TASK DESCRIPTION:
In the entries below, find the line with "Glutamate in place of Ala50, with" and the line with "Q: How does this change". Print those two and everything between them exactly, and nothing else.

MATERIAL SUPPLIED Start Marker

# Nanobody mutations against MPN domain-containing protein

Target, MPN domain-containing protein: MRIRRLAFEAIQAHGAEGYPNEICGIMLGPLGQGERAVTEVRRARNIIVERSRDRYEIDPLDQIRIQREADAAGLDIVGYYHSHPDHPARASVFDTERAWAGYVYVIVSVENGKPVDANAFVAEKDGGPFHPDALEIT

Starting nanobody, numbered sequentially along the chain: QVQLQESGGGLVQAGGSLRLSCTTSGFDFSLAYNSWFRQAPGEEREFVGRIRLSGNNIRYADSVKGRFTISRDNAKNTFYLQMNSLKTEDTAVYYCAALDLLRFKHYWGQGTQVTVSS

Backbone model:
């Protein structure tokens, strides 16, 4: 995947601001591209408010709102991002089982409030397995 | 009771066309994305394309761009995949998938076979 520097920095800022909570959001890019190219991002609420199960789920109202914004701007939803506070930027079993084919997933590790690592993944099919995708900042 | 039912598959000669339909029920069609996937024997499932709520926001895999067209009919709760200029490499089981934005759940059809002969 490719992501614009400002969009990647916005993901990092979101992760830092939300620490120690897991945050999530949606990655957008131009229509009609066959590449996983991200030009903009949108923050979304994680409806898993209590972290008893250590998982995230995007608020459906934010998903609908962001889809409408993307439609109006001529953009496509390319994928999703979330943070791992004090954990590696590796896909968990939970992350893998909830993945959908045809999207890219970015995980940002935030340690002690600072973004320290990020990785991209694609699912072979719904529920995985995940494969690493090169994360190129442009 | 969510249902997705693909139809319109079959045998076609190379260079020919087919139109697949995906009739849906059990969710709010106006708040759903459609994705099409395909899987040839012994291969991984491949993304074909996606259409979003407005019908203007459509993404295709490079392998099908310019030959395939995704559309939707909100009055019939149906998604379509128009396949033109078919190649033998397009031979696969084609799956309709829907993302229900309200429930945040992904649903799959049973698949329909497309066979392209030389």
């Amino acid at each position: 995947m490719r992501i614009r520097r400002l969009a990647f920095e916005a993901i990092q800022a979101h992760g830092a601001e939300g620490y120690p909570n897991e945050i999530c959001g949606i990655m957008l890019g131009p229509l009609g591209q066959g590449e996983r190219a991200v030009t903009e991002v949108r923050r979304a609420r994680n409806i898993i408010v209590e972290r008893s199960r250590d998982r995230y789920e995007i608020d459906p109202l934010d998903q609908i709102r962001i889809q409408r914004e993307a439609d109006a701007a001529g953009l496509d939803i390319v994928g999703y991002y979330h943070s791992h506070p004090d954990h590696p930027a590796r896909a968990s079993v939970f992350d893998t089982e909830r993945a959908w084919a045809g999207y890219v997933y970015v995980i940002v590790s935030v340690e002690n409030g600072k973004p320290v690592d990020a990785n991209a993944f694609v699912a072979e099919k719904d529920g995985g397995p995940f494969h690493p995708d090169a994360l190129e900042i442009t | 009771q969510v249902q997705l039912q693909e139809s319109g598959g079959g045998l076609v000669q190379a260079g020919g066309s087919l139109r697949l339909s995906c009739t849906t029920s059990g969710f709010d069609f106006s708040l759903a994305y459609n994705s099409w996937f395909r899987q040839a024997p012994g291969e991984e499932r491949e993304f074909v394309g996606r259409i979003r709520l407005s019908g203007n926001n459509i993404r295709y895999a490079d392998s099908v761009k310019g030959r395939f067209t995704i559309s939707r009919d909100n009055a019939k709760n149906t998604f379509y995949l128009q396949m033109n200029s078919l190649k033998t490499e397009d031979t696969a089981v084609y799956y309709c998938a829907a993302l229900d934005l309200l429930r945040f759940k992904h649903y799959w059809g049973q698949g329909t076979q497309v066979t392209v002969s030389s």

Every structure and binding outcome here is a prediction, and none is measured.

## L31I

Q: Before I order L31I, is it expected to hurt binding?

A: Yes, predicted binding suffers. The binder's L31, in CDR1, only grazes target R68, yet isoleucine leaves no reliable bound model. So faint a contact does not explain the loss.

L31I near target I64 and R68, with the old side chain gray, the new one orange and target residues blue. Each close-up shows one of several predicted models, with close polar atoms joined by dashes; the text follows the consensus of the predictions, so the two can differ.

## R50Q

MATERIAL SUPPLIED End Marker
MATERIAL SUPPLIED Start Marker

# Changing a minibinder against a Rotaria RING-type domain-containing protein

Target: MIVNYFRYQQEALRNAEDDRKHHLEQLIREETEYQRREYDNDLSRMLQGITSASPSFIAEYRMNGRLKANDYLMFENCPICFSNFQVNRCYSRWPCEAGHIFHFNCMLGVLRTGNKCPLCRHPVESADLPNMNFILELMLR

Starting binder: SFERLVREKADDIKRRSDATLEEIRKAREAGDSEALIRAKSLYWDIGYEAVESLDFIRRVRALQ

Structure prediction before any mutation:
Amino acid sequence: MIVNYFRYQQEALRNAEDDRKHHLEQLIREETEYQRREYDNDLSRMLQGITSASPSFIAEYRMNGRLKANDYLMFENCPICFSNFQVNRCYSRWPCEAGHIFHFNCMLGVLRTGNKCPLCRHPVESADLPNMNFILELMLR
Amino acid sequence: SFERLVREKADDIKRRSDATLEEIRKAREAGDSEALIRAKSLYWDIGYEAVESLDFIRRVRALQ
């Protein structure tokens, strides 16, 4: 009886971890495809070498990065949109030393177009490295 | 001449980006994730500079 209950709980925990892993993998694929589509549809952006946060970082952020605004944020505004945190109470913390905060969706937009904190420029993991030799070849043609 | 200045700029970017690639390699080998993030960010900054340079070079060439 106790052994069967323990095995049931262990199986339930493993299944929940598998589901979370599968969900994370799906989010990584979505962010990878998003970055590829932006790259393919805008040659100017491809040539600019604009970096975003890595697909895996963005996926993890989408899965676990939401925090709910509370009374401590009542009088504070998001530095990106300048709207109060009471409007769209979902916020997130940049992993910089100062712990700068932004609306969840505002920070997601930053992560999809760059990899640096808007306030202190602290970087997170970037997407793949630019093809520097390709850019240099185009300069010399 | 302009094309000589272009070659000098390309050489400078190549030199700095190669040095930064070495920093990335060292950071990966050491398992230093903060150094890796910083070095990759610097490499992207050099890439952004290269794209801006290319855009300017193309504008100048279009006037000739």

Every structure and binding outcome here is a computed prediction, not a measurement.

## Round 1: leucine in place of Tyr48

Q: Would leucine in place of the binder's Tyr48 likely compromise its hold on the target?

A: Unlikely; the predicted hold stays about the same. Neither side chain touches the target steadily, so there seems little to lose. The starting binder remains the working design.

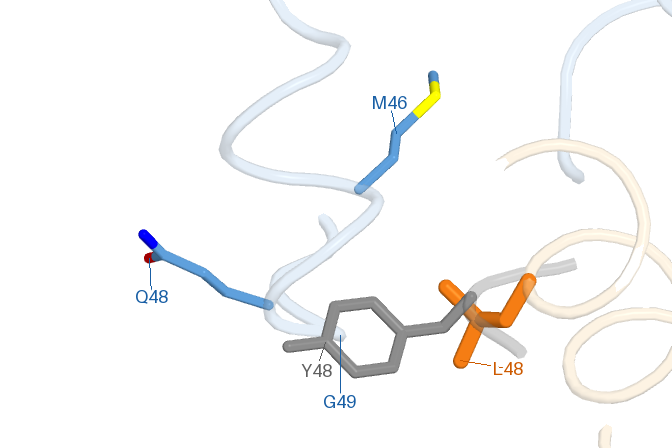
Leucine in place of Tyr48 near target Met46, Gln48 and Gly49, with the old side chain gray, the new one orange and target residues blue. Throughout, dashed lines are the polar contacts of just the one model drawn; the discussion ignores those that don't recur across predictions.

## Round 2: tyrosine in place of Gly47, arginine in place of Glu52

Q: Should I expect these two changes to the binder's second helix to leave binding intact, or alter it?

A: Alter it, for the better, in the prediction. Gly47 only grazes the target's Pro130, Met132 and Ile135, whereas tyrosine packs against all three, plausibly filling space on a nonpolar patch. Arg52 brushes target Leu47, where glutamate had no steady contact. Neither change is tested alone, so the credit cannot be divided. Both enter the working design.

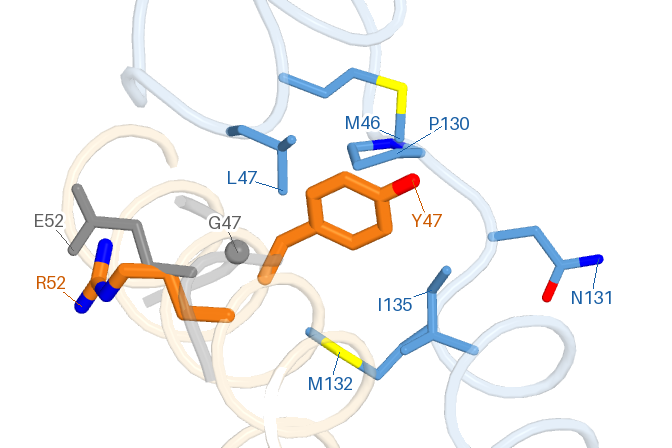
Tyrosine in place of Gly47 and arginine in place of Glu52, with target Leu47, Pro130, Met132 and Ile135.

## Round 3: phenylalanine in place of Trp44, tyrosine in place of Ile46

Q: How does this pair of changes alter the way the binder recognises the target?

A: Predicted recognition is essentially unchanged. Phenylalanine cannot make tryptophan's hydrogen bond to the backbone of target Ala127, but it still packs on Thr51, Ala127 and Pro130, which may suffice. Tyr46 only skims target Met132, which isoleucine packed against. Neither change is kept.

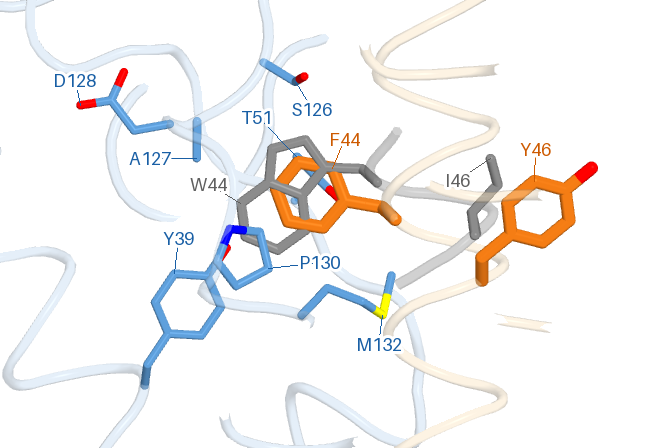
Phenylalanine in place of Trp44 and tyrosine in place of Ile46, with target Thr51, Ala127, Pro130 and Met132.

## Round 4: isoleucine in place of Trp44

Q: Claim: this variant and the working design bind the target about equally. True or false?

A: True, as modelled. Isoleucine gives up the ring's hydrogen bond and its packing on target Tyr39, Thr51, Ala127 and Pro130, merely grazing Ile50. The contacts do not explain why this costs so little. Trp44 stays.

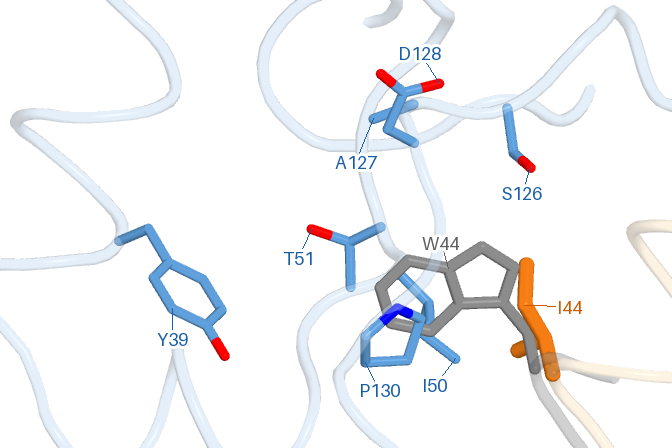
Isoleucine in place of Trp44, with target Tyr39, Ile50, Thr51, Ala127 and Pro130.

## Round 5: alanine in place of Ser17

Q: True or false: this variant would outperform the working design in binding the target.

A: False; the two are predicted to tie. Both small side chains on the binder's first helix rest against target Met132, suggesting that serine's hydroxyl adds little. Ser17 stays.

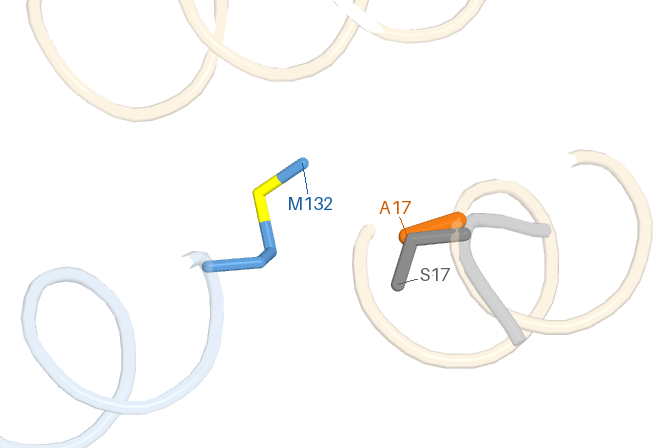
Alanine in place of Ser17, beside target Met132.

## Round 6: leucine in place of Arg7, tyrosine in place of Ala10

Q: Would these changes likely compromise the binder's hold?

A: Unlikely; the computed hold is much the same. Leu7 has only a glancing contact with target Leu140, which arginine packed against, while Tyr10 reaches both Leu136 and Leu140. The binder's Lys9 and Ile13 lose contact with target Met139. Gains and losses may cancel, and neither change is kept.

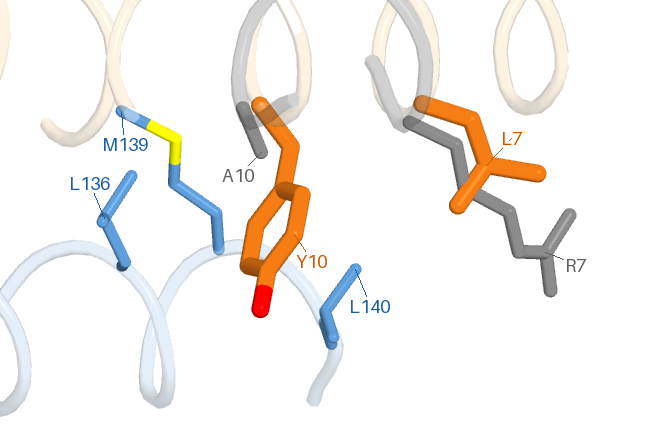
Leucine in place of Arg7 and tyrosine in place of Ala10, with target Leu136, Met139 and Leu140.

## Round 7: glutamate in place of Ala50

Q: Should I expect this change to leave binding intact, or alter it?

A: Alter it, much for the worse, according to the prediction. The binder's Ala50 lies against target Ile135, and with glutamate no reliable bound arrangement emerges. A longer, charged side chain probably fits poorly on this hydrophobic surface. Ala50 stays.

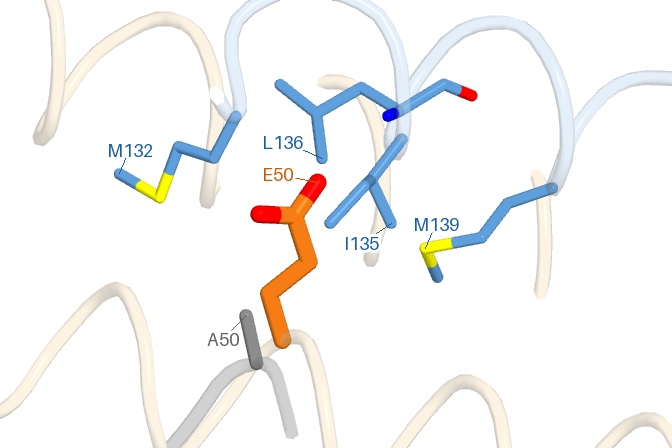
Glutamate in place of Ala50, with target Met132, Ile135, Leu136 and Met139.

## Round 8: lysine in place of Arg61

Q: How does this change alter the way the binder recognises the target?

MATERIAL SUPPLIED End Marker

RESPONSE BELOW:
Glutamate in place of Ala50, with target Met132, Ile135, Leu136 and Met139.

## Round 8: lysine in place of Arg61

Q: How does this change alter the way the binder recognises the target?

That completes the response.